Supplied information: Begin

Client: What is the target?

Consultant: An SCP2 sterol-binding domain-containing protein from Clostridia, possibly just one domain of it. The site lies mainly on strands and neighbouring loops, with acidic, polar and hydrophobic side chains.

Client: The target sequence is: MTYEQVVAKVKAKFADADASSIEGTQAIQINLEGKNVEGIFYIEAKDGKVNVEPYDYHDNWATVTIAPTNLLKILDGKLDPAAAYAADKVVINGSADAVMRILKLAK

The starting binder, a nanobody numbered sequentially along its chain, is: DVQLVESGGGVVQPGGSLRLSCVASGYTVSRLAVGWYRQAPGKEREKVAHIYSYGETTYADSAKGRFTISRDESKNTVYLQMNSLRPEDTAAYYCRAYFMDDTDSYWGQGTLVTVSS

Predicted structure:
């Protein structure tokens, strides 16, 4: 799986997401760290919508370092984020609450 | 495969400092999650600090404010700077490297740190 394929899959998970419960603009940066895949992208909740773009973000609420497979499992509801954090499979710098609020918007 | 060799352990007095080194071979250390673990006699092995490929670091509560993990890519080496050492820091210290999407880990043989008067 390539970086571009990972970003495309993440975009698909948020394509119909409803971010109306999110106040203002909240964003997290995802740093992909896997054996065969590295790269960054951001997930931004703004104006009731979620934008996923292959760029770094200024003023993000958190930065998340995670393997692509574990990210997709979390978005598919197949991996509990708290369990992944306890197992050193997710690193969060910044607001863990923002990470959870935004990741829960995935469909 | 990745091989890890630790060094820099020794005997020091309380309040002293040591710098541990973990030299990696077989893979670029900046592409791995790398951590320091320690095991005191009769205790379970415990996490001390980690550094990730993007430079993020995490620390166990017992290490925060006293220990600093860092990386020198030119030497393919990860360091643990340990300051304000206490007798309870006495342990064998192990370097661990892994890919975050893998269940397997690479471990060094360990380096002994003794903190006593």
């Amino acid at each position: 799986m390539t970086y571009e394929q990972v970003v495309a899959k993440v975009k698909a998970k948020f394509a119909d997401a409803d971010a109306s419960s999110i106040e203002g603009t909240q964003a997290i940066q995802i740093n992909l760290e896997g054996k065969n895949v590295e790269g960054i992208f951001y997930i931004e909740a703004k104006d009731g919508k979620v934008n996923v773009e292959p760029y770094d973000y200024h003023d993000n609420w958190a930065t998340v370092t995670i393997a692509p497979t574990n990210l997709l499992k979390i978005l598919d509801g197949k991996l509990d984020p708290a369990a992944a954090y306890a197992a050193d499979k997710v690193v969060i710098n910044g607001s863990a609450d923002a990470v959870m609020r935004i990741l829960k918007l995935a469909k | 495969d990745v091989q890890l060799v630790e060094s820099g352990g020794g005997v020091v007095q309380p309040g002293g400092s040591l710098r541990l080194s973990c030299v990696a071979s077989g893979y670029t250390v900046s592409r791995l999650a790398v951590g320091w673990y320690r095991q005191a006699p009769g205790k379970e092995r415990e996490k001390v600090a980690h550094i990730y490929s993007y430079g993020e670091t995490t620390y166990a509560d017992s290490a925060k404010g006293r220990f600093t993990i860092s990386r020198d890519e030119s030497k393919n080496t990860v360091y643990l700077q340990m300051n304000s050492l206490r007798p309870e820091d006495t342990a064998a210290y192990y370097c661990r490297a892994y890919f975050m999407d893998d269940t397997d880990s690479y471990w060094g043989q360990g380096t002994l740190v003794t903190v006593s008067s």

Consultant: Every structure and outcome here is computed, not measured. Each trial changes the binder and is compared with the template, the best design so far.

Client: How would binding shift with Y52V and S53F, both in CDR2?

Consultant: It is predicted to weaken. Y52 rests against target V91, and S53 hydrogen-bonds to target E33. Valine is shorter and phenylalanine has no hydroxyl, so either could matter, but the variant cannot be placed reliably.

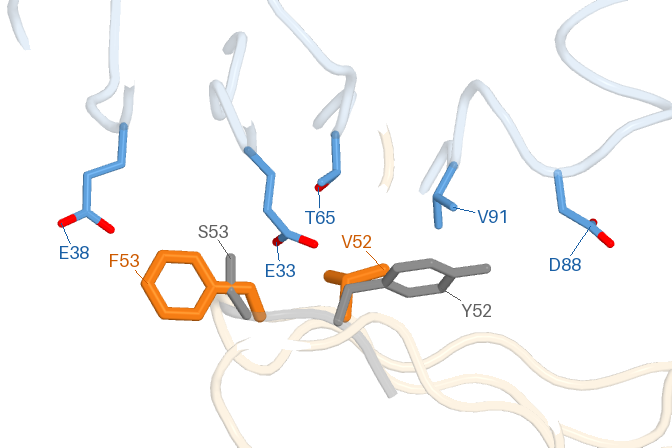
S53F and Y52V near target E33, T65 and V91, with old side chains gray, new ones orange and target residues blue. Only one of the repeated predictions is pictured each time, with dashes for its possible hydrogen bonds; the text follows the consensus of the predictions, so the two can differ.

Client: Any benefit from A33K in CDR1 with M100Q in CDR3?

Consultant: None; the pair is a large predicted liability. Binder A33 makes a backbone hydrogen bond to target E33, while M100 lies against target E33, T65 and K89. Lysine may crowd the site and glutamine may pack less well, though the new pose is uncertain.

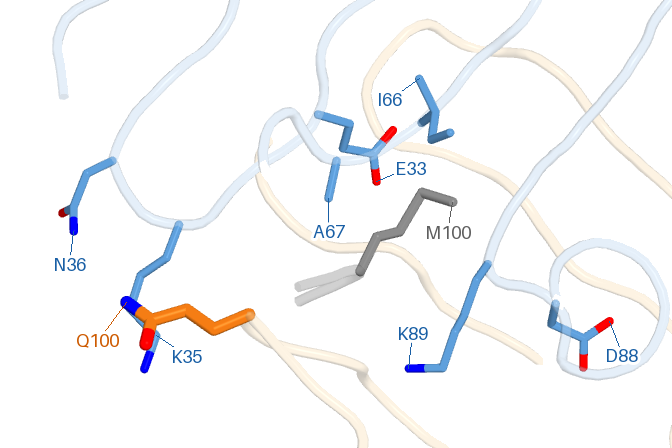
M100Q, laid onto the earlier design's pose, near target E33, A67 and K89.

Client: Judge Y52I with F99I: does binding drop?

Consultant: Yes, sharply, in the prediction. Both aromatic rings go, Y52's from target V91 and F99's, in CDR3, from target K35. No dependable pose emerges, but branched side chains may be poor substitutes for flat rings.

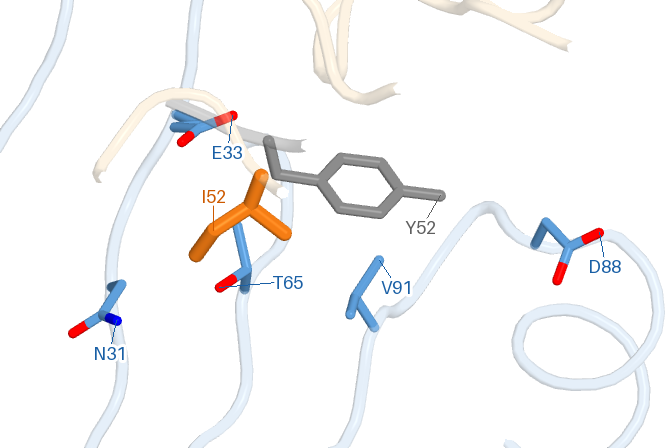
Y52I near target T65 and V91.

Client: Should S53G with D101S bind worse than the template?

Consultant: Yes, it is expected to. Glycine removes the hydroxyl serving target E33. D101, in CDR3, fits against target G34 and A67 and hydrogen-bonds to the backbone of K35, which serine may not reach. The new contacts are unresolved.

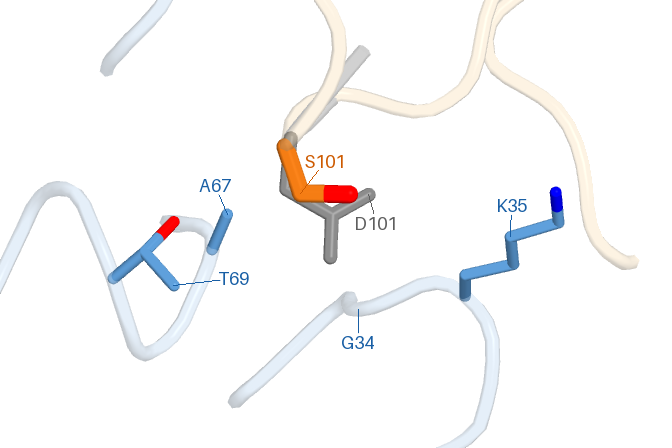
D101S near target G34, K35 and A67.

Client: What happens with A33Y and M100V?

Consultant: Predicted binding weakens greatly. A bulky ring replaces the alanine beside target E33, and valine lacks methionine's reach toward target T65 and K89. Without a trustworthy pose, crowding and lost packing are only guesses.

Supplied information: End

# Exercise brief:
Would you output the data above exactly as written, but with no images?

# Answer to the exercise:
Client: What is the target?

Consultant: An SCP2 sterol-binding domain-containing protein from Clostridia, possibly just one domain of it. The site lies mainly on strands and neighbouring loops, with acidic, polar and hydrophobic side chains.

Client: The target sequence is: MTYEQVVAKVKAKFADADASSIEGTQAIQINLEGKNVEGIFYIEAKDGKVNVEPYDYHDNWATVTIAPTNLLKILDGKLDPAAAYAADKVVINGSADAVMRILKLAK

The starting binder, a nanobody numbered sequentially along its chain, is: DVQLVESGGGVVQPGGSLRLSCVASGYTVSRLAVGWYRQAPGKEREKVAHIYSYGETTYADSAKGRFTISRDESKNTVYLQMNSLRPEDTAAYYCRAYFMDDTDSYWGQGTLVTVSS

Predicted structure:
């Protein structure tokens, strides 16, 4: 799986997401760290919508370092984020609450 | 495969400092999650600090404010700077490297740190 394929899959998970419960603009940066895949992208909740773009973000609420497979499992509801954090499979710098609020918007 | 060799352990007095080194071979250390673990006699092995490929670091509560993990890519080496050492820091210290999407880990043989008067 390539970086571009990972970003495309993440975009698909948020394509119909409803971010109306999110106040203002909240964003997290995802740093992909896997054996065969590295790269960054951001997930931004703004104006009731979620934008996923292959760029770094200024003023993000958190930065998340995670393997692509574990990210997709979390978005598919197949991996509990708290369990992944306890197992050193997710690193969060910044607001863990923002990470959870935004990741829960995935469909 | 990745091989890890630790060094820099020794005997020091309380309040002293040591710098541990973990030299990696077989893979670029900046592409791995790398951590320091320690095991005191009769205790379970415990996490001390980690550094990730993007430079993020995490620390166990017992290490925060006293220990600093860092990386020198030119030497393919990860360091643990340990300051304000206490007798309870006495342990064998192990370097661990892994890919975050893998269940397997690479471990060094360990380096002994003794903190006593």
């Amino acid at each position: 799986m390539t970086y571009e394929q990972v970003v495309a899959k993440v975009k698909a998970k948020f394509a119909d997401a409803d971010a109306s419960s999110i106040e203002g603009t909240q964003a997290i940066q995802i740093n992909l760290e896997g054996k065969n895949v590295e790269g960054i992208f951001y997930i931004e909740a703004k104006d009731g919508k979620v934008n996923v773009e292959p760029y770094d973000y200024h003023d993000n609420w958190a930065t998340v370092t995670i393997a692509p497979t574990n990210l997709l499992k979390i978005l598919d509801g197949k991996l509990d984020p708290a369990a992944a954090y306890a197992a050193d499979k997710v690193v969060i710098n910044g607001s863990a609450d923002a990470v959870m609020r935004i990741l829960k918007l995935a469909k | 495969d990745v091989q890890l060799v630790e060094s820099g352990g020794g005997v020091v007095q309380p309040g002293g400092s040591l710098r541990l080194s973990c030299v990696a071979s077989g893979y670029t250390v900046s592409r791995l999650a790398v951590g320091w673990y320690r095991q005191a006699p009769g205790k379970e092995r415990e996490k001390v600090a980690h550094i990730y490929s993007y430079g993020e670091t995490t620390y166990a509560d017992s290490a925060k404010g006293r220990f600093t993990i860092s990386r020198d890519e030119s030497k393919n080496t990860v360091y643990l700077q340990m300051n304000s050492l206490r007798p309870e820091d006495t342990a064998a210290y192990y370097c661990r490297a892994y890919f975050m999407d893998d269940t397997d880990s690479y471990w060094g043989q360990g380096t002994l740190v003794t903190v006593s008067s």

Consultant: Every structure and outcome here is computed, not measured. Each trial changes the binder and is compared with the template, the best design so far.

Client: How would binding shift with Y52V and S53F, both in CDR2?

Consultant: It is predicted to weaken. Y52 rests against target V91, and S53 hydrogen-bonds to target E33. Valine is shorter and phenylalanine has no hydroxyl, so either could matter, but the variant cannot be placed reliably.

S53F and Y52V near target E33, T65 and V91, with old side chains gray, new ones orange and target residues blue. Only one of the repeated predictions is pictured each time, with dashes for its possible hydrogen bonds; the text follows the consensus of the predictions, so the two can differ.

Client: Any benefit from A33K in CDR1 with M100Q in CDR3?

Consultant: None; the pair is a large predicted liability. Binder A33 makes a backbone hydrogen bond to target E33, while M100 lies against target E33, T65 and K89. Lysine may crowd the site and glutamine may pack less well, though the new pose is uncertain.

M100Q, laid onto the earlier design's pose, near target E33, A67 and K89.

Client: Judge Y52I with F99I: does binding drop?

Consultant: Yes, sharply, in the prediction. Both aromatic rings go, Y52's from target V91 and F99's, in CDR3, from target K35. No dependable pose emerges, but branched side chains may be poor substitutes for flat rings.

Y52I near target T65 and V91.

Client: Should S53G with D101S bind worse than the template?

Consultant: Yes, it is expected to. Glycine removes the hydroxyl serving target E33. D101, in CDR3, fits against target G34 and A67 and hydrogen-bonds to the backbone of K35, which serine may not reach. The new contacts are unresolved.

D101S near target G34, K35 and A67.

Client: What happens with A33Y and M100V?

Consultant: Predicted binding weakens greatly. A bulky ring replaces the alanine beside target E33, and valine lacks methionine's reach toward target T65 and K89. Without a trustworthy pose, crowding and lost packing are only guesses.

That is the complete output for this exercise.